Most investors make money in a bull market, only to lose all profits
made–and sometimes more, in the readjustment that inevitably follows.

–The New York Times, September 22, 1929

I’m writing this piece as the Dow Jones Industrial Average appears to be close to completing a small degree correction (wave 2), after falling in bear market wave 1 some 2,000 points from its high of 29,951 reached October  3, 11 trading days ago. When this corrective wave is complete, wave 3 down gets underway, and it should be larger and more violent that wave 1.

This morning a friend said, “I know you’re not surprised by the drop, but the market’s gonna go up.” His opinion is in line with everyone else’s.

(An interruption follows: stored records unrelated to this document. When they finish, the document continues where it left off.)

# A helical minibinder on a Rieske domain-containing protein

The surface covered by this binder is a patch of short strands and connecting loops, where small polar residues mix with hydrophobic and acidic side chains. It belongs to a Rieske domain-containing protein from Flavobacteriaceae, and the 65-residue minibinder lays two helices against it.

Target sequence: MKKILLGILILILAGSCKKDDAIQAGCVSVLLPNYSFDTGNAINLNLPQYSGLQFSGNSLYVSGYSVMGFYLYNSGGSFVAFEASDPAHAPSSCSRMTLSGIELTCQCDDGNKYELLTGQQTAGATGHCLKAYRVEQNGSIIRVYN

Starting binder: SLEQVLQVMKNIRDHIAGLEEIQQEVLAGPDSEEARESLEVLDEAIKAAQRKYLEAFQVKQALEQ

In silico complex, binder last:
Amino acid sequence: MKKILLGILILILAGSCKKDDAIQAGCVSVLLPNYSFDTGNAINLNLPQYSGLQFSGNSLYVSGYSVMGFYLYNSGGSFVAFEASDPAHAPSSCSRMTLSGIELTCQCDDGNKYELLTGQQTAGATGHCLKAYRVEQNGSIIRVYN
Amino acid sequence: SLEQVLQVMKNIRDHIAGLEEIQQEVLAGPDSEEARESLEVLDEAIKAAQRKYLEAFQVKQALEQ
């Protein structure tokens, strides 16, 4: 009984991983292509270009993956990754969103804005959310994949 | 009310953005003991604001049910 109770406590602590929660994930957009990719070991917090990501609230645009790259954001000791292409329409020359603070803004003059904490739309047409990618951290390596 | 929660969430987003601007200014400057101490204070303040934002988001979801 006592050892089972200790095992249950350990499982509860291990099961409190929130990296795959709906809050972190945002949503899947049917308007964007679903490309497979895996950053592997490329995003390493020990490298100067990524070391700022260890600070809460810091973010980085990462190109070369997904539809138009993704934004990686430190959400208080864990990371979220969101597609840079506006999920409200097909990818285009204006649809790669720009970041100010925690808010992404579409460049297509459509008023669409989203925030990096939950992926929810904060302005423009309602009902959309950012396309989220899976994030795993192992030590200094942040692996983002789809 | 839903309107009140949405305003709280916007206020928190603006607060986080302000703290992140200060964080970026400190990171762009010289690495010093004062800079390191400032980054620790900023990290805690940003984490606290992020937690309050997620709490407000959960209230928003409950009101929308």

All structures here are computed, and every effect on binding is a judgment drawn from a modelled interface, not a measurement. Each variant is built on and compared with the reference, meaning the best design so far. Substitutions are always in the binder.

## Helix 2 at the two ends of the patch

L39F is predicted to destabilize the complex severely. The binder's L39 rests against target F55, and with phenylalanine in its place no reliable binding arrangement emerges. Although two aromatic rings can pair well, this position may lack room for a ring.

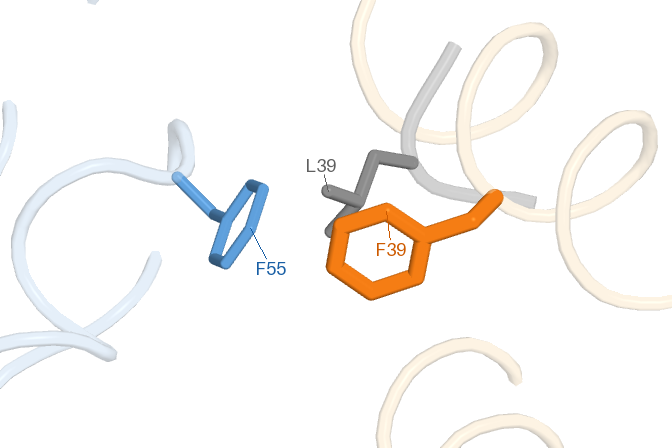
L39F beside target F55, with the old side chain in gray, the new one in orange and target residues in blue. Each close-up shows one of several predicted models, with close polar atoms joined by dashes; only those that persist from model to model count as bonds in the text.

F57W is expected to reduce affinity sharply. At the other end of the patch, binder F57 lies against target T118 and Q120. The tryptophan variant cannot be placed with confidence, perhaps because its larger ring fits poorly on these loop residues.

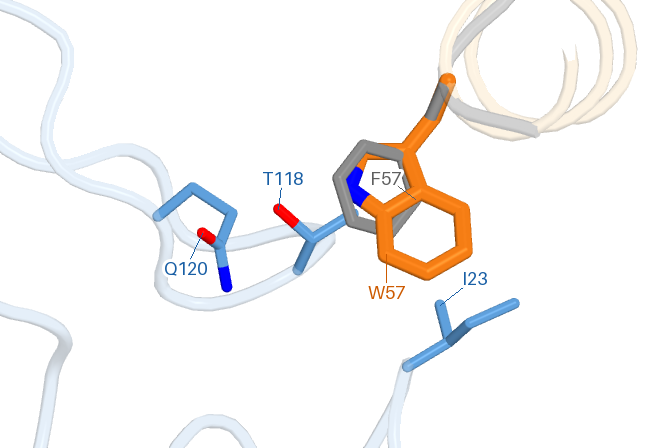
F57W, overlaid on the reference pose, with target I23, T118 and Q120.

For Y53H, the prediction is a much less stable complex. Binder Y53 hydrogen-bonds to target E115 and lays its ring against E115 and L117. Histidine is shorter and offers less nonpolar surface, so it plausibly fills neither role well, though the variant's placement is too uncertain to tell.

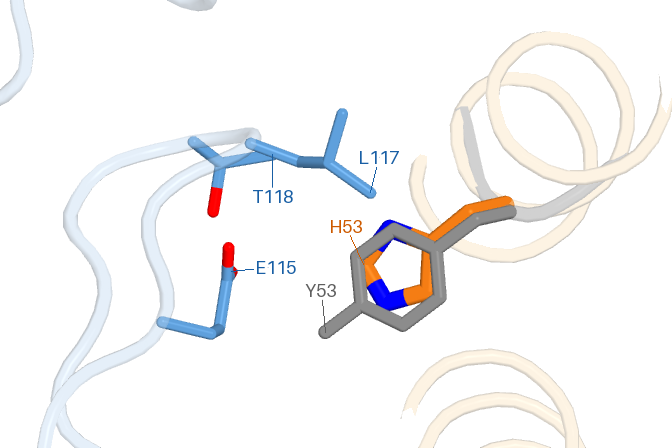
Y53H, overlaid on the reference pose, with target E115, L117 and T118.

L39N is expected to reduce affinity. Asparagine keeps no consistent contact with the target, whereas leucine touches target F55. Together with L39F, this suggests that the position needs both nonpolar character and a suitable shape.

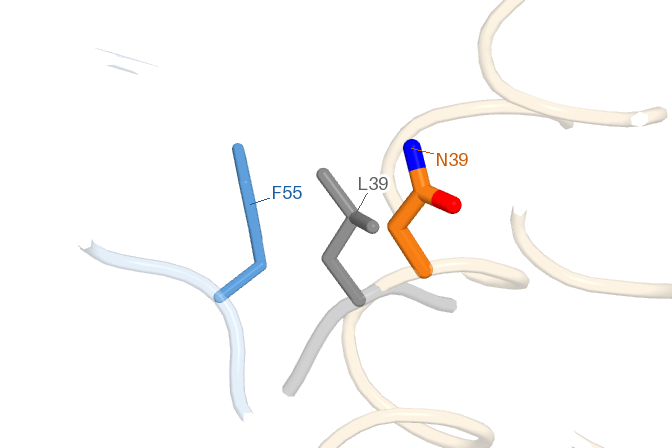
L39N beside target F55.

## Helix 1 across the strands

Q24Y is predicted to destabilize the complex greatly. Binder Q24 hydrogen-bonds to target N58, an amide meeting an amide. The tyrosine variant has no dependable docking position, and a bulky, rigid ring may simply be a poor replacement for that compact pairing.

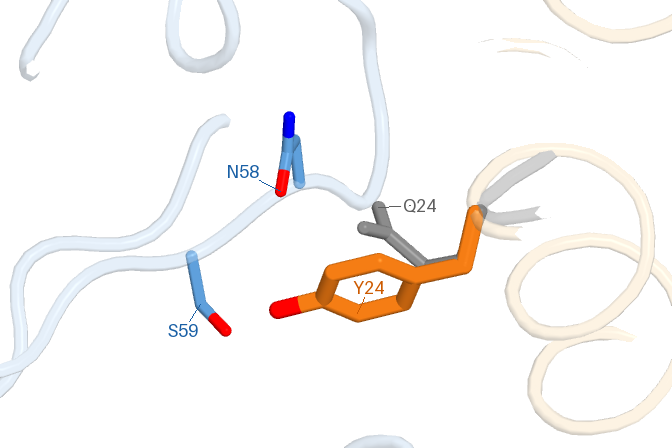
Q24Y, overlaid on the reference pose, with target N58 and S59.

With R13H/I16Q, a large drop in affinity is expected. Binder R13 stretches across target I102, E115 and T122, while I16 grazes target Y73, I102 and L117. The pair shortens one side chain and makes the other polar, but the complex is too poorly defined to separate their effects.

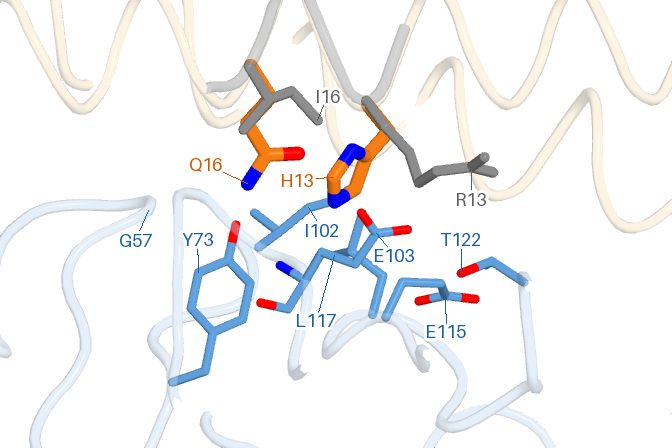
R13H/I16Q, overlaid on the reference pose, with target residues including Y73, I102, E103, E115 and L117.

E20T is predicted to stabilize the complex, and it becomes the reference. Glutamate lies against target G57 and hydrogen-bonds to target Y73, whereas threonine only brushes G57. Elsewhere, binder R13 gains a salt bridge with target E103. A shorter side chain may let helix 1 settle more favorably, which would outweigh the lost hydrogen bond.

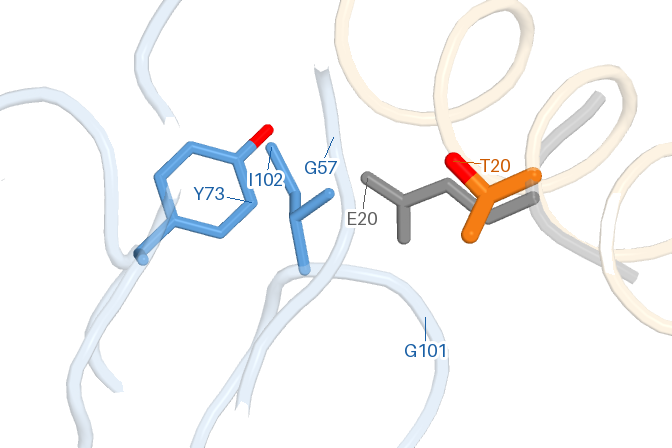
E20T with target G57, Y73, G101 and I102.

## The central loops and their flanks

Here’s the chart of the Dow in 1929:

The first drop took place between mid October and the first week in November. The Dow fell from its high of 386.40, to 193.20, exactly 50% in about 3 weeks. From there, the market rallied into a recovery high of 303.90 reached in April 1930. From then, the Dow fell 89% to  a low of 41 in May 1932.

Will this happen again? We should be prepared for it. Why? Because this is what the analysts at Elliott Wave International have as the most likely market outlook dead ahead. In forecasting, it is generally agreed that anything can happen, but I would be loathe to dismiss this one.

A few months ago I posted an essay on Facebook. I won’t do that again because it will be no help to anyone who has not been thinking about this for a while. Unless someone has prepared for a crash, they will want to know what is going to make it happen, and it’s too late for that. Either you’re prepared, or you cannot believe anything I say about it. It just doesn’t make sense to the crowd and the crowd’s advisors.

I am prepared for the Dow Industrials to crash to 13,000 or below by election day.